病院長の御母様
昔、病院併設型の老健で働いていました。
そこの病院長の御母様が認知症となり、在宅での生活が困難となってしまったために施設に入所することになりました。
病院長の御母様の名前を忘れてしまったのでAさんとしておきます。
Aさんは80代後半。パーキンソン病と認知症の既往がありました。
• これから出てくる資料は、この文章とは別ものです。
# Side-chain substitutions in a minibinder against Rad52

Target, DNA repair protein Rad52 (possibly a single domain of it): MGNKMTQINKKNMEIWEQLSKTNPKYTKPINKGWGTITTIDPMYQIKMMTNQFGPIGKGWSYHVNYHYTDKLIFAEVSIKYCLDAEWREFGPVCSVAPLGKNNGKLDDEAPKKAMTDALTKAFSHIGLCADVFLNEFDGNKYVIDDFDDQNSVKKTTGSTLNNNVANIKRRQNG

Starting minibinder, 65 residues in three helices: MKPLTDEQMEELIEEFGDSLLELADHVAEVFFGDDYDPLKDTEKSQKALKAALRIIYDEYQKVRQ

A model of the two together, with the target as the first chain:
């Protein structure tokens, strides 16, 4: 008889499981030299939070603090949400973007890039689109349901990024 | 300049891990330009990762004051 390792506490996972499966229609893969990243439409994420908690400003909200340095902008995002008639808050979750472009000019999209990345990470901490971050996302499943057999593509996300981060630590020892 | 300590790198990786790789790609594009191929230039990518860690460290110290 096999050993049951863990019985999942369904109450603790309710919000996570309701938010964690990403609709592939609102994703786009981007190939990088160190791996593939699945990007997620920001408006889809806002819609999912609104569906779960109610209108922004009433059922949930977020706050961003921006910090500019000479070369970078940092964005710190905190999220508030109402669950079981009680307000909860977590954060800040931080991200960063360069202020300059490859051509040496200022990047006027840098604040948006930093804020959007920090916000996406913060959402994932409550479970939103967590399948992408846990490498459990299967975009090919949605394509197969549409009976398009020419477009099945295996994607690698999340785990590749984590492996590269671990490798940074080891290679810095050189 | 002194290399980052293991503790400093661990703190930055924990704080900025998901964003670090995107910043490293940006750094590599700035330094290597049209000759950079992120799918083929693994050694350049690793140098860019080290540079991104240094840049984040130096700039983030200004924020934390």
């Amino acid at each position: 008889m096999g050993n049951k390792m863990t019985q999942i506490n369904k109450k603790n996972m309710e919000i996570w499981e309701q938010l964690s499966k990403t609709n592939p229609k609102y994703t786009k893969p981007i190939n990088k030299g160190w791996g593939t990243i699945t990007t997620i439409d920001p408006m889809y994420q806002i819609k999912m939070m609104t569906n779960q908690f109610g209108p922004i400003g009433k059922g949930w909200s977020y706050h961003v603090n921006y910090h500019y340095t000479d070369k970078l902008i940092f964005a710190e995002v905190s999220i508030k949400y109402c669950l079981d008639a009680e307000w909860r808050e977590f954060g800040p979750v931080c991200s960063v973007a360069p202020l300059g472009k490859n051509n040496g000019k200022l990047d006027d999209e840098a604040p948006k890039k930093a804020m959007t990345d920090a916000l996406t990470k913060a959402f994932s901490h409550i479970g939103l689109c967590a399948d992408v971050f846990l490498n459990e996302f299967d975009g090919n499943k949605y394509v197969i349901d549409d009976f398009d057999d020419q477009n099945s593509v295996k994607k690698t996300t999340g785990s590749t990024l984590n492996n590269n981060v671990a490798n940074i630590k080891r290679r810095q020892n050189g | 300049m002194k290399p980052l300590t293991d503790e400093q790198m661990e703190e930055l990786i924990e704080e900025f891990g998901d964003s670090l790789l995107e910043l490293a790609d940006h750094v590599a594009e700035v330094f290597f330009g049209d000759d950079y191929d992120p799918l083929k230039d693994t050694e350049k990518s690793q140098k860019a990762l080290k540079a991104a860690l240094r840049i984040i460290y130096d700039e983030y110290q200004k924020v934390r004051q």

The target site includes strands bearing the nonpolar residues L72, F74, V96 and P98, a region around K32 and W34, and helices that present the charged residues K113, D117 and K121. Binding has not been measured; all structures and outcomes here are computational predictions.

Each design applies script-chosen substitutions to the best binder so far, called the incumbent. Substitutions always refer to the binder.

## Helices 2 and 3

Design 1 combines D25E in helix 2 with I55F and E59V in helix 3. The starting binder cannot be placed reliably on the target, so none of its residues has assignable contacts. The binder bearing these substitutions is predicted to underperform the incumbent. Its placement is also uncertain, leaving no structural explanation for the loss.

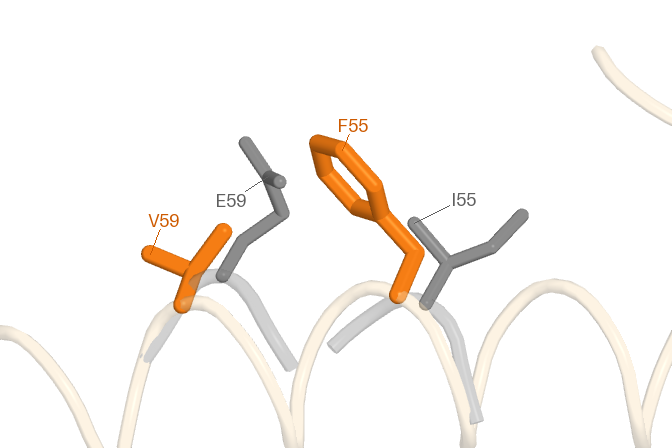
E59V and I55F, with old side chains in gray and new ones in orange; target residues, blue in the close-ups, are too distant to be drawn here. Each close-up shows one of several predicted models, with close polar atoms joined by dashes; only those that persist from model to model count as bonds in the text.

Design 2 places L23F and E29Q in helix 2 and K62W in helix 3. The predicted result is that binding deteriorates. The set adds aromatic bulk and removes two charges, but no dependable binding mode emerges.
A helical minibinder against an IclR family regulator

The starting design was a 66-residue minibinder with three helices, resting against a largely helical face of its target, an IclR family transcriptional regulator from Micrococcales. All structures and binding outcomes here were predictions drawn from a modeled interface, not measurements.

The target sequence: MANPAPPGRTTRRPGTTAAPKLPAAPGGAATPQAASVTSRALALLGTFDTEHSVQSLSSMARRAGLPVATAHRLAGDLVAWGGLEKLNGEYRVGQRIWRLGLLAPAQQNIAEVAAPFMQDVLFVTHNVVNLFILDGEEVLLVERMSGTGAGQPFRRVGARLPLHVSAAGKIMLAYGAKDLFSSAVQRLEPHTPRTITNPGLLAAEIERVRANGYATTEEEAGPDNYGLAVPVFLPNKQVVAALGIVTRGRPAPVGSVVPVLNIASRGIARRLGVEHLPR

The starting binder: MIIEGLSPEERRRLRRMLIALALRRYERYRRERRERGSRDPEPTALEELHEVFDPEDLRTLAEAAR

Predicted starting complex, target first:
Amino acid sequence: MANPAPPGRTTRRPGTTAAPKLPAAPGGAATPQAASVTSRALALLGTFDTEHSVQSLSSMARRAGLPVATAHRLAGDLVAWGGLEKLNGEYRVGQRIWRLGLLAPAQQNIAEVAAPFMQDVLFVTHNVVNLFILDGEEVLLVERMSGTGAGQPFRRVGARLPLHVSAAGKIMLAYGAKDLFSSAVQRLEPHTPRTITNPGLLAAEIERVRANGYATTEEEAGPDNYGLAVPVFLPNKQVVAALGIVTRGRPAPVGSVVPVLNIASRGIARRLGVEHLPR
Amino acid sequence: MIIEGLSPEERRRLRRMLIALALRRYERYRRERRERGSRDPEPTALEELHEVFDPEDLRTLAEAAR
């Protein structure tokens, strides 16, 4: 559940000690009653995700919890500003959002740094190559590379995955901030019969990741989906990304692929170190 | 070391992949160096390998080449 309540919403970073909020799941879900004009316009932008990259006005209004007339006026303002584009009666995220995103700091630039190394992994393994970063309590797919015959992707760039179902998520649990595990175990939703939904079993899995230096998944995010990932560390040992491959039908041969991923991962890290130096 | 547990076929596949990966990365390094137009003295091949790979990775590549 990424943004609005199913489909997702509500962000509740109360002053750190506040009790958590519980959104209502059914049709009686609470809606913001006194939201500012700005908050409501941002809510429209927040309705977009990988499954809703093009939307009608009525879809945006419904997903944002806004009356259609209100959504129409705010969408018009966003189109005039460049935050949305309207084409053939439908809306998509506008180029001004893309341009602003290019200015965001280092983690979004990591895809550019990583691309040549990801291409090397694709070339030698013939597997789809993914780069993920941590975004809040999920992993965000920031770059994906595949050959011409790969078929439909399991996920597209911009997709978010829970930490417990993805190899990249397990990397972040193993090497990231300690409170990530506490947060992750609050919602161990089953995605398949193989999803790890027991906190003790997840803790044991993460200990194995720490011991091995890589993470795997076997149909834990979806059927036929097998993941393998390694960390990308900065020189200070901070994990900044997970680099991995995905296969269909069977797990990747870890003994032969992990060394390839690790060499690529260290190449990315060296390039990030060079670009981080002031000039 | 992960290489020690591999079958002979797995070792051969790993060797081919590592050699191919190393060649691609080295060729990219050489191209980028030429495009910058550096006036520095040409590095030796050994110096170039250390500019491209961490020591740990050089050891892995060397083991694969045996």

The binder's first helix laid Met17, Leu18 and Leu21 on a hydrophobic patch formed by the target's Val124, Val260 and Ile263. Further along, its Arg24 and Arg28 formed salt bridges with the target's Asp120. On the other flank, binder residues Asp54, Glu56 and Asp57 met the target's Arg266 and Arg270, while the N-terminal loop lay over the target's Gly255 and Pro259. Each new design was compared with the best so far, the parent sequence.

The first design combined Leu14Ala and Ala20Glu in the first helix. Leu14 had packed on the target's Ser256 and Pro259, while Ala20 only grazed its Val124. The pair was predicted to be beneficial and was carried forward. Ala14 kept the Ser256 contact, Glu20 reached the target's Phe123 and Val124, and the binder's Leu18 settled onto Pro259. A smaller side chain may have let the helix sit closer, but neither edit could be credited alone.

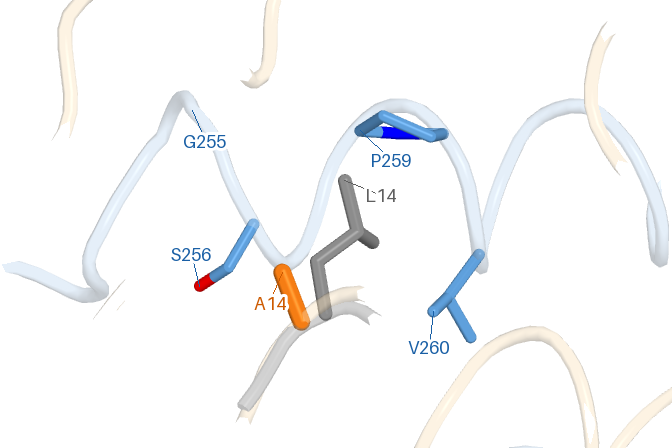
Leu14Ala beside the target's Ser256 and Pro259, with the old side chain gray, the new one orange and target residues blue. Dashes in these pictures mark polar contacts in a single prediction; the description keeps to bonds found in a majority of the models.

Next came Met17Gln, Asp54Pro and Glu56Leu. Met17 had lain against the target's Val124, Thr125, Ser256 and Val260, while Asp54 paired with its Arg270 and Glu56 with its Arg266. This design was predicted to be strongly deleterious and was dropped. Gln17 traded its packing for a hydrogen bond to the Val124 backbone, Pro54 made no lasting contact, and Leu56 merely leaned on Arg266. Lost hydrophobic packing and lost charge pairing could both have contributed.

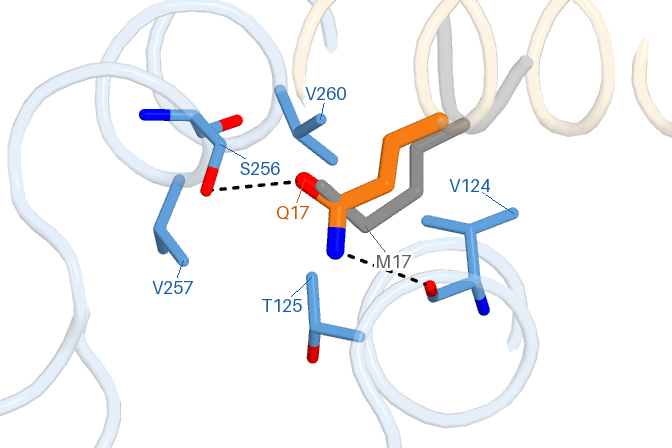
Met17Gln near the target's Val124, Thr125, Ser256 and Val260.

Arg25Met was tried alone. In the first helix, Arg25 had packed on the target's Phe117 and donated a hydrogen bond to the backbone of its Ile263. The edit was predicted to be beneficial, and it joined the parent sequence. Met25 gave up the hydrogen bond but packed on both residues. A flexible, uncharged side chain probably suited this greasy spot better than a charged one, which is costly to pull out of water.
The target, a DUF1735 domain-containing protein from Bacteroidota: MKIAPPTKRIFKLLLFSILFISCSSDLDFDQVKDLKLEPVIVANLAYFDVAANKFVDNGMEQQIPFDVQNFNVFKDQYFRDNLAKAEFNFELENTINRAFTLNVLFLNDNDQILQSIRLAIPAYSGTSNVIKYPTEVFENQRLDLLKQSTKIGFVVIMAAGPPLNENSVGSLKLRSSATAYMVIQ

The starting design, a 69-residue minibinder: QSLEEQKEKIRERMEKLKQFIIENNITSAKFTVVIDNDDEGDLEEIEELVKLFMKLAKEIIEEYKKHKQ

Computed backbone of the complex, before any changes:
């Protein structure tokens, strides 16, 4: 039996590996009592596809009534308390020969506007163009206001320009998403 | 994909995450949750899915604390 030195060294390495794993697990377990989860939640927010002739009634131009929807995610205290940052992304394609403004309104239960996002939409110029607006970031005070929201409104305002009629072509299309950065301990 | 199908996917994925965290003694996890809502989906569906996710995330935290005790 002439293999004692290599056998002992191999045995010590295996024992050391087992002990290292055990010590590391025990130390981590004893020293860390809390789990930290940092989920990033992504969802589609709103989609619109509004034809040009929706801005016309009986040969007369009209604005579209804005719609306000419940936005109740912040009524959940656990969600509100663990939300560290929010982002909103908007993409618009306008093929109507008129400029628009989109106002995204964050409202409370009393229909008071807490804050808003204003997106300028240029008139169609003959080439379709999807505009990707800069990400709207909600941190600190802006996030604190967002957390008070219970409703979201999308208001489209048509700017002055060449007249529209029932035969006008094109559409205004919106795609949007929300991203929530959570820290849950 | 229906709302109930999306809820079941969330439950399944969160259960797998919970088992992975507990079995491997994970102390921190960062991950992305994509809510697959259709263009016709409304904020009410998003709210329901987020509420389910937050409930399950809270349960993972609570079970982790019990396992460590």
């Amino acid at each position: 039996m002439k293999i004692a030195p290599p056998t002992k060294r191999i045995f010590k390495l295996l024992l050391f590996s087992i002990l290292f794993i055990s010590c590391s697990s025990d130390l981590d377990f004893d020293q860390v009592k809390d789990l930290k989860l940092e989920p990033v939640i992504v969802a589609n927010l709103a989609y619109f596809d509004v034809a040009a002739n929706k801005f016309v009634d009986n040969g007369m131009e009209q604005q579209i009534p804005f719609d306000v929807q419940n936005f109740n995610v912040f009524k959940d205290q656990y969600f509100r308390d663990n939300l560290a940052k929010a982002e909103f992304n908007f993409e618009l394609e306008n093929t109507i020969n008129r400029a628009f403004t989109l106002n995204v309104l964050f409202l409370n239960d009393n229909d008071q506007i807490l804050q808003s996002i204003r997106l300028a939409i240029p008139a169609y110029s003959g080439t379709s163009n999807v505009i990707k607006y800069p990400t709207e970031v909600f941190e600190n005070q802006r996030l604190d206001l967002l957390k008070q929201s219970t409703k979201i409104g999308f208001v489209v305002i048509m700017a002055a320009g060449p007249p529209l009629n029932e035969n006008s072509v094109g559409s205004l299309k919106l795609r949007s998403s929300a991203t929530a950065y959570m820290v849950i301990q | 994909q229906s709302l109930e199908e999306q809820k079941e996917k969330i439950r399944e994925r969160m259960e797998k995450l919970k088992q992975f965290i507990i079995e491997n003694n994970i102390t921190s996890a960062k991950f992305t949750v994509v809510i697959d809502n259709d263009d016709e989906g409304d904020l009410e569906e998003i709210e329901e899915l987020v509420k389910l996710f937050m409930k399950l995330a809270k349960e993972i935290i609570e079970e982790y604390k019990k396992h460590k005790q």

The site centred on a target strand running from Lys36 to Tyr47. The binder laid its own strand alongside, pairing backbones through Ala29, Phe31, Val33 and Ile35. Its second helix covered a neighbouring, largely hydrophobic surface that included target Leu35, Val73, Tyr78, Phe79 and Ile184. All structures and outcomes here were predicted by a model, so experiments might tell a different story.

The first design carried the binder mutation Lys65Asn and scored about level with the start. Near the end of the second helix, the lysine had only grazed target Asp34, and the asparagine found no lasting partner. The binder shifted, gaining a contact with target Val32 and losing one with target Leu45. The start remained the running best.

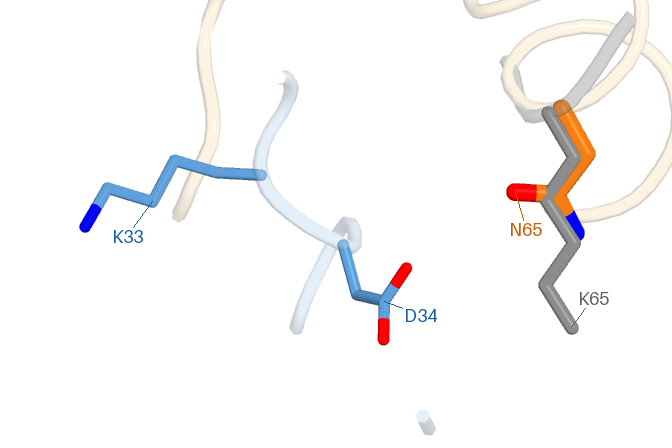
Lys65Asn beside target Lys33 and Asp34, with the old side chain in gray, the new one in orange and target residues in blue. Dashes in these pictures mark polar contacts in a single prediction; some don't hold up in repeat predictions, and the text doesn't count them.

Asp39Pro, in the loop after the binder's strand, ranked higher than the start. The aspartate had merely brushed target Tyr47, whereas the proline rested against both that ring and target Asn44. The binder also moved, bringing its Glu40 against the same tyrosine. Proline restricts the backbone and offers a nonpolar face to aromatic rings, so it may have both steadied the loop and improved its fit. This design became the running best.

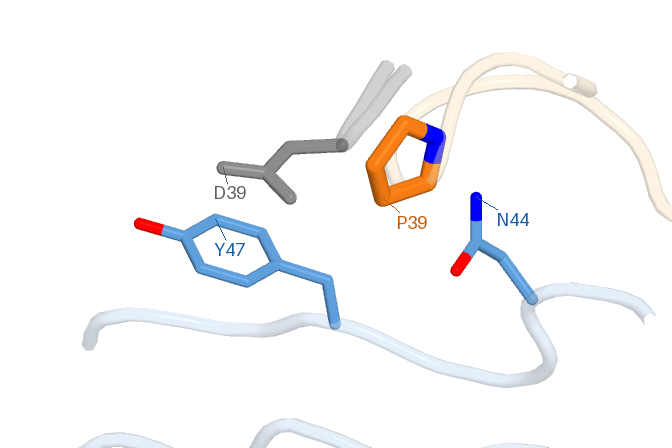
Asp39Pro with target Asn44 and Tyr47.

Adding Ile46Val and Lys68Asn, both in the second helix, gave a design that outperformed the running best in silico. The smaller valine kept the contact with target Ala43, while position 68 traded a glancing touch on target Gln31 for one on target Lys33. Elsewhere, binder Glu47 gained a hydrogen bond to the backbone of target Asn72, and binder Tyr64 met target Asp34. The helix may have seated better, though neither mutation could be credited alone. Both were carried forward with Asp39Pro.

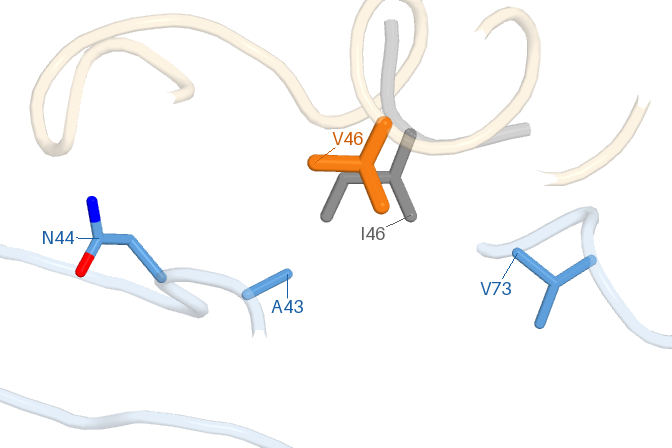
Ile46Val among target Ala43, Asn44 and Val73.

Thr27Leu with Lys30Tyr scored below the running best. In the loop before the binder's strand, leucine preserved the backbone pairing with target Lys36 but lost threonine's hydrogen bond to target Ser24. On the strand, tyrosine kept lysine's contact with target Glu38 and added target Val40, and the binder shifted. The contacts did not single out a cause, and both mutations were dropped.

歩く事が困難なため車椅子での生活で、気に入らない事があると大声で『ああああああー』と叫んでいました。
不意に大声で叫ぶため、他の利用者さんはびっくりしてしまいます。
指示が入りにくいところもあり、職員は対応に困っていました。
私はどうだったと思いますか?
私はこのAさんの対応を楽しんでいました。
どのように楽しんでいたのかと言いますと、このAさんは指示が入りにくいところはありますが優しいおばあさんで、私が腰が痛いからマッサージしてほしいとお願いすると、ずっと腰を押してくれていました。
ものすごく弱い力のため、何の効果が得られるのかは疑問でしかないマッサージですが、押してくれている間は叫ぶ回数が激減しました。
マッサージをしてもらっていても、叫ぶのがおさまらない時は、あえて「もっと大きい声で」「もっと大きい声で」と更に大きな声を出させました
『ああああああーーーーー』
『ああああああああーーーーー』
ものすごく大きい声で叫んでくれましたが、大きい声で叫んだ後に「小さい声で」と言うと
『ぁぁぁぁ---』
と、すごく小さな声で『ぁぁぁぁ---』と言うのです。
これには笑ってしまい、何度も何度も大きい声で、小さい声でとお願いしてしまいました。
マッサージをしてもらい、声を出させて笑わせてもらい、楽しませてもらっていました。
もし、身近に叫んでしまうような利用者さんがいたら、ぜひ一度試してみて下さい。
楽しくなって対応が苦ではなくなるかも知れません。
病院長の御母様だからと一切忖度も贔屓もしない私でした。